In a recent letter to shareholders, Fink said, “BlackRock is studying digital currencies, stablecoins and the underlying technologies to understand how they can help us serve our clients.” Fink’s change of heart can be pinpointed to the conflict between Russia and Ukraine.
In the face of this war, Fink recognizes how digital currencies could make international payments easier. He also believes that crypto could bring down the cost of cross-border payments. As a global asset manager, these are both things that BlackRock deals with quite often.
Giving Cryptocurrency a Facelift
Up until now, retail investors have dominated crypto investing. The public viewed cryptocurrency as a risky investment. People who loved cryptocurrency were fringe and maybe even crazy. The entire industry has had a “get-rich-quick” or “fly-by-night” feel. Cryptocurrency was also commonly associated with money laundering and other scams. With this BlackRock news, crypto’s reputation could change overnight.
Suddenly, the biggest asset manager in the world will be preaching the benefits of buying crypto. It will release new crypto products/services and offer them to clients. From there, traditional media outlets will probably pull a 180 and start parroting BlackRock’s talking points. After all, if BlackRock is involved in crypto then it must be safe.
Even more importantly, BlackRock crypto products will force its competitors to start offering crypto products as well. They can’t just get left behind as BlackRock forges ahead into a new asset class. This will create a wave of new crypto ETFs, mutual funds and other products.
An Avalanche of Money?
All of this could potentially lead to an avalanche of institutional money entering the crypto industry. I use the word “avalanche” because it’s tough to comprehend how much money funds like BlackRock manage. Consider this: Jeff Bezos already has a mind-numbing fortune of $192 billion. $192 billion is more money than he could ever realistically spend. At $10 trillion, Blackstone makes Jeff Bezos look broke.
If BlackRock invested just 1% of its total fund into crypto it would already be about $100 billion. This is a bigger investment than if Mark Zuckerberg sold 100% of his Facebook stock and used all of it to buy Bitcoin. This doesn’t even consider the amount of money that would follow from competing funds.
Simply put, the cryptocurrency markets have never experienced an investment of this size. If BlackRock crypto takes off, it’s easy to see crypto prices soaring.
What are the Risks?
At stages like this, it’s easy to get over-excited.

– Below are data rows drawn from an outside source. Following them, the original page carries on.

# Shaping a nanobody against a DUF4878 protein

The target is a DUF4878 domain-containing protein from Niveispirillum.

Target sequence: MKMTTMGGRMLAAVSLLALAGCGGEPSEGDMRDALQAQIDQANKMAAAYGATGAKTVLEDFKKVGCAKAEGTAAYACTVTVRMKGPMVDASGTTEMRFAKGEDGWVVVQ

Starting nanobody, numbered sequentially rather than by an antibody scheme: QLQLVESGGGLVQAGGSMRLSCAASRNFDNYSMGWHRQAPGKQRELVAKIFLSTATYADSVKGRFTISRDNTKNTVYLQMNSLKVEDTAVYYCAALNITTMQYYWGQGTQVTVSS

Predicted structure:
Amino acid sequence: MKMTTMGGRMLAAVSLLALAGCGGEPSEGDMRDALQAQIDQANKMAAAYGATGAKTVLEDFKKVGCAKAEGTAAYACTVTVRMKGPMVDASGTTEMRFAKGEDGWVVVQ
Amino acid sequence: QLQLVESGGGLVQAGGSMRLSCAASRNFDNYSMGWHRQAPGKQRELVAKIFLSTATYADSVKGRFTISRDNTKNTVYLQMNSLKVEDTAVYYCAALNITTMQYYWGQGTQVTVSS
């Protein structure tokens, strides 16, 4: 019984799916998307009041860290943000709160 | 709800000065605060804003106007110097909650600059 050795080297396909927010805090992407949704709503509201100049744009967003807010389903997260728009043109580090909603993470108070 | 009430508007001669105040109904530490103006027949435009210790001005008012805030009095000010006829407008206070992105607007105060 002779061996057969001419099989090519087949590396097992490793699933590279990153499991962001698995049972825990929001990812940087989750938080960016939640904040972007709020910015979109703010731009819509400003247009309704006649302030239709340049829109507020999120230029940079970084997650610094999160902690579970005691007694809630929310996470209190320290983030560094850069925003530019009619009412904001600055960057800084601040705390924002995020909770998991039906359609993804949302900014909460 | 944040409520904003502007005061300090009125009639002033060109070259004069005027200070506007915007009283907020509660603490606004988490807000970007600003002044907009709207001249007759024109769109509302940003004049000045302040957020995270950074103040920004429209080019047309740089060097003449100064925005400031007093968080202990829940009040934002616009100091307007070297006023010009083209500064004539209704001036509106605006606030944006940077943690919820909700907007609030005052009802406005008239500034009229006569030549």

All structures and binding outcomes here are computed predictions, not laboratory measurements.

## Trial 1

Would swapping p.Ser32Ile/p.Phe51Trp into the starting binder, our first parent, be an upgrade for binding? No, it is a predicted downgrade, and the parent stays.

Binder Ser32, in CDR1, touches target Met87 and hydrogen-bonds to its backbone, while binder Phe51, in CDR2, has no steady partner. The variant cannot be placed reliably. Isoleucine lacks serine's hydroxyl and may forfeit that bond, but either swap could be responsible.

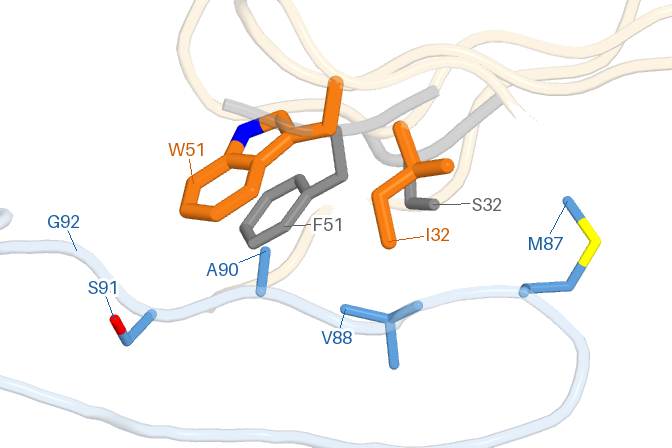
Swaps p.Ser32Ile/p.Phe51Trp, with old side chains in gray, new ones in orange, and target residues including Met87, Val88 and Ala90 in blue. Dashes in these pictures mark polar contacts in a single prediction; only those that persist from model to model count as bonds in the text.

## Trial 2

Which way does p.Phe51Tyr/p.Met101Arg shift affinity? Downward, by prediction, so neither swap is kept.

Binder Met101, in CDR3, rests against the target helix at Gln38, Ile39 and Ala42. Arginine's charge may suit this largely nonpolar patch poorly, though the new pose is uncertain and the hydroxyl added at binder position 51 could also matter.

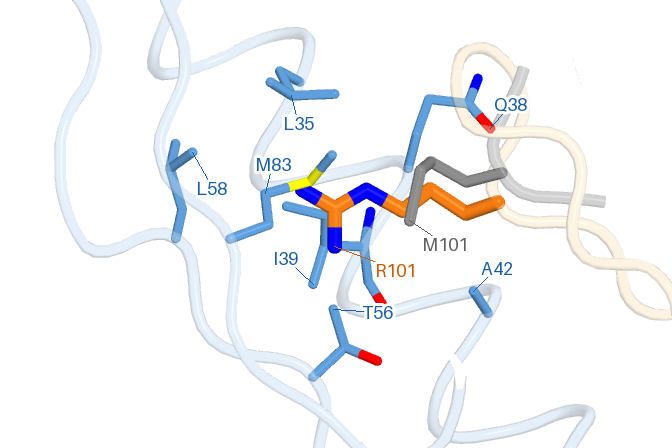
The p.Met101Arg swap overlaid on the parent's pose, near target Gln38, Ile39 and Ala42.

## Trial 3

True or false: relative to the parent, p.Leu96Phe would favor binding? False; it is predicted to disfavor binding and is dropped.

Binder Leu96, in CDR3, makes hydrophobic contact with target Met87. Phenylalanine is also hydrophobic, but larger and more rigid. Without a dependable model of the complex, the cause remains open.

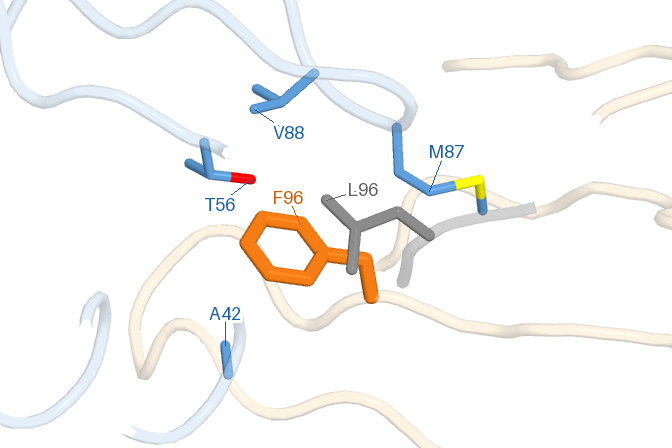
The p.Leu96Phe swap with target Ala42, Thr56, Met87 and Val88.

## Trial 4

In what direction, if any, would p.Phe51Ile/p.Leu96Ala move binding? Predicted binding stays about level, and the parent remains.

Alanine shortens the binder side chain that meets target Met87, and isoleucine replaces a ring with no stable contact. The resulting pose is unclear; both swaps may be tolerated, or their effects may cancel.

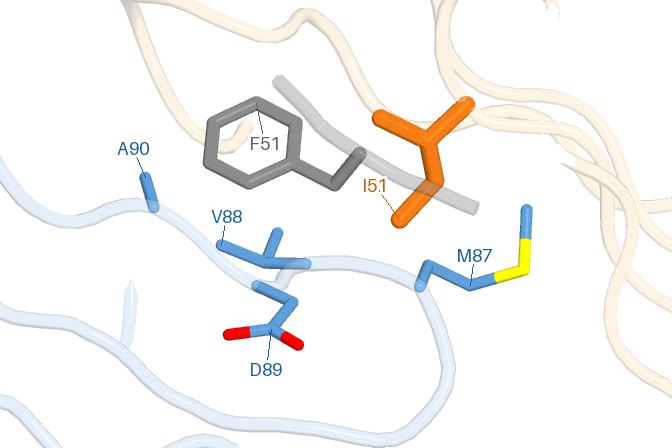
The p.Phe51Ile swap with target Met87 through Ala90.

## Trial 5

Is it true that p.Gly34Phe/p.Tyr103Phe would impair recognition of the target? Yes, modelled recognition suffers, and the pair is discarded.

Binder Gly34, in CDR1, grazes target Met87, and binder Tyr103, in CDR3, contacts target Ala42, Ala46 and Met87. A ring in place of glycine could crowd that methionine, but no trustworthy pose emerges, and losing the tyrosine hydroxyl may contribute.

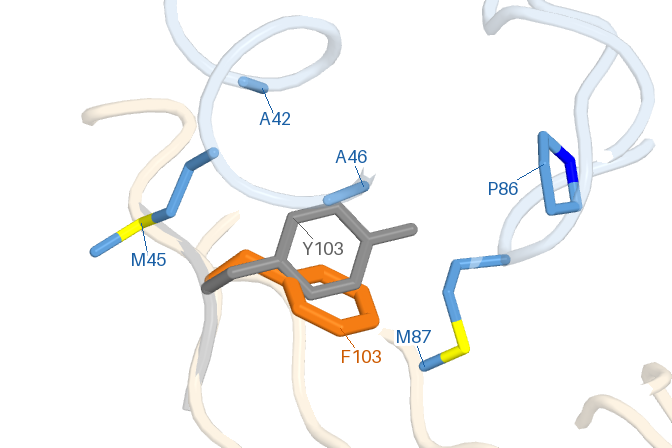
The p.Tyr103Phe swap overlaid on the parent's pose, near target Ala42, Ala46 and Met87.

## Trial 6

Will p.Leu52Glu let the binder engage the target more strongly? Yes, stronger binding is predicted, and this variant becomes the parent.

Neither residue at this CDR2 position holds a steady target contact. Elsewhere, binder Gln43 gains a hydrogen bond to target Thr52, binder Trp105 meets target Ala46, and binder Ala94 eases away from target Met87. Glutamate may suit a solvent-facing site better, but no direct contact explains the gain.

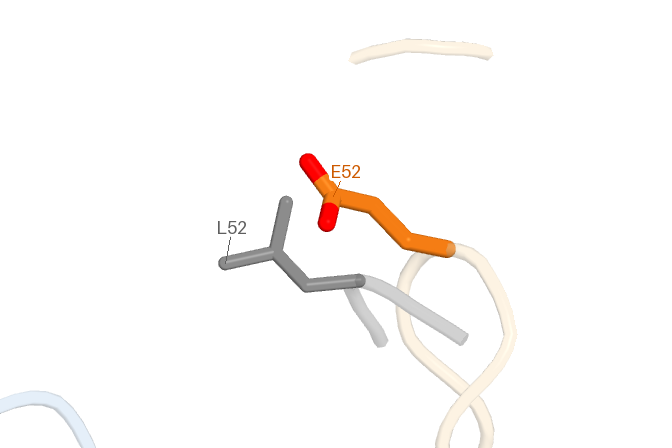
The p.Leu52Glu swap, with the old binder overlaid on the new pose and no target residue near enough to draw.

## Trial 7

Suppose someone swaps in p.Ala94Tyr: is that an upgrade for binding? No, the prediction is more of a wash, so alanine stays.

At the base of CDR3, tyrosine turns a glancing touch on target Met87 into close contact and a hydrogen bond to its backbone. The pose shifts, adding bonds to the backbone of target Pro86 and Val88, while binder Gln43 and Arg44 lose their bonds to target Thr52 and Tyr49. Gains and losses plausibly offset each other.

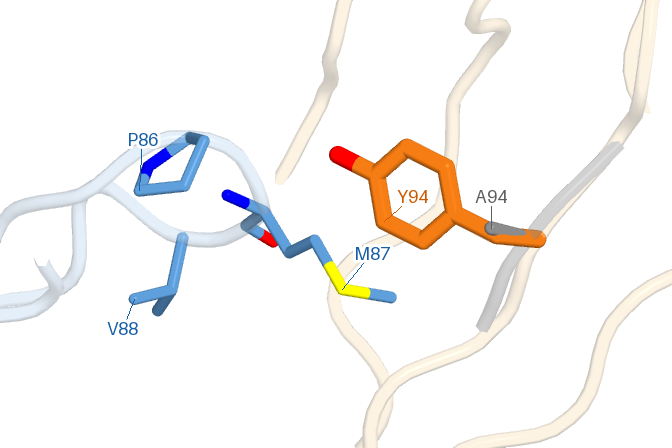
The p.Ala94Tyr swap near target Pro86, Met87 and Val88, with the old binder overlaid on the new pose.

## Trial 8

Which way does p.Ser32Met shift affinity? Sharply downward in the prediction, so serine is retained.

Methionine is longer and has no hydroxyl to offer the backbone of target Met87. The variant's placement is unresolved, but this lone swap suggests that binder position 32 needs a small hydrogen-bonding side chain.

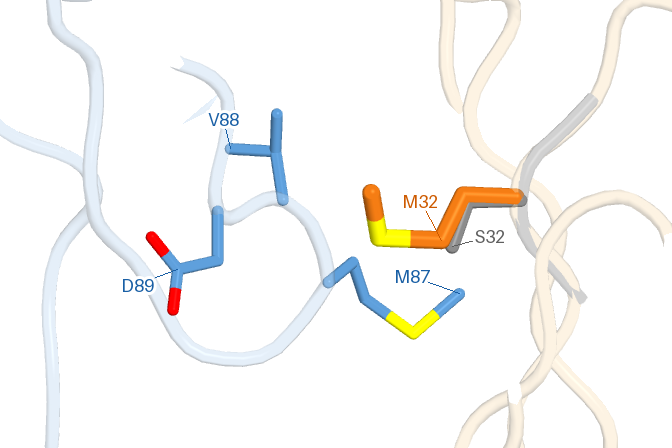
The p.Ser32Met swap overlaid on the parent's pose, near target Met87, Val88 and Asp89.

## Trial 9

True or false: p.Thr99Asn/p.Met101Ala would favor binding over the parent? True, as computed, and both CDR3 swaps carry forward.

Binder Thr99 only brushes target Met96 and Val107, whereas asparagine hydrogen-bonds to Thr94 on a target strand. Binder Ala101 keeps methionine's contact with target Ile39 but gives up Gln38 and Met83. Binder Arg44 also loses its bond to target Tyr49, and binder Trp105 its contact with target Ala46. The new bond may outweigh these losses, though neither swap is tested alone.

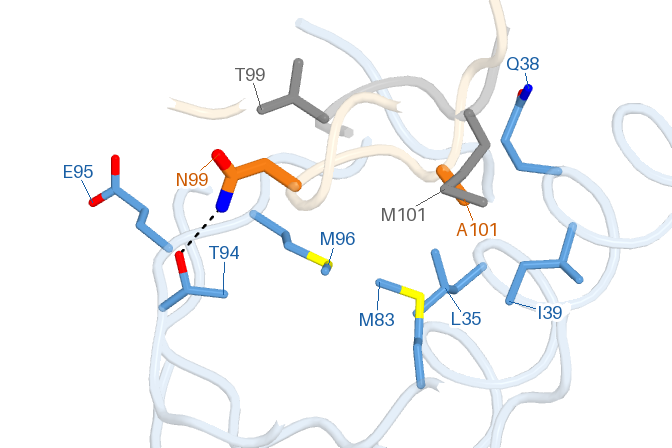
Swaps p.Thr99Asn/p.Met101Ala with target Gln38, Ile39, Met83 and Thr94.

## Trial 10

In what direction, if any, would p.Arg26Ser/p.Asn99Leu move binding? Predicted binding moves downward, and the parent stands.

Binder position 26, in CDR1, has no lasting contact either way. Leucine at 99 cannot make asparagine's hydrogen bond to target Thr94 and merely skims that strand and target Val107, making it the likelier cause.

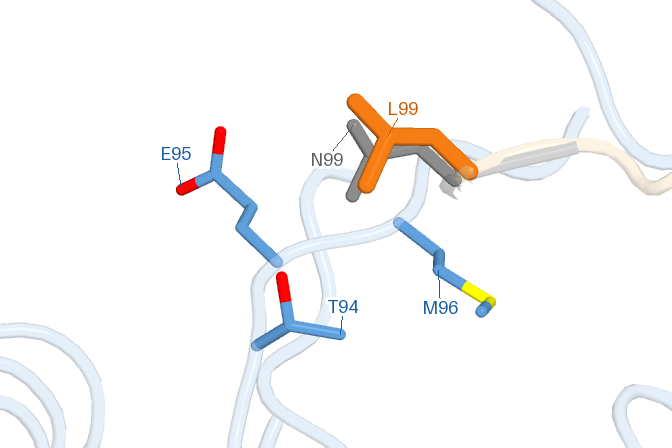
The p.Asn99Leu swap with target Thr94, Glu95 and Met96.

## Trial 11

Remember, BlackRock has not made any official announcements. Right now, it is simply examining whether or not crypto has any valuable utility for its clients. There’s always a chance that this answer is no.
If that’s the case, it’s possible that the opposite scenario could occur. A “no” from BlackRock could crush crypto’s reputation. Tons of investors would view this as a sign to sell their holdings. Investor money would likely flow out of crypto, and prices would come crashing down.
I hope that you’ve found this article valuable when it comes to learning about BlackRock crypto! Please remember that I’m not a financial advisor and am just offering my own research and commentary. As usual, please base all investment decisions on your own due diligence.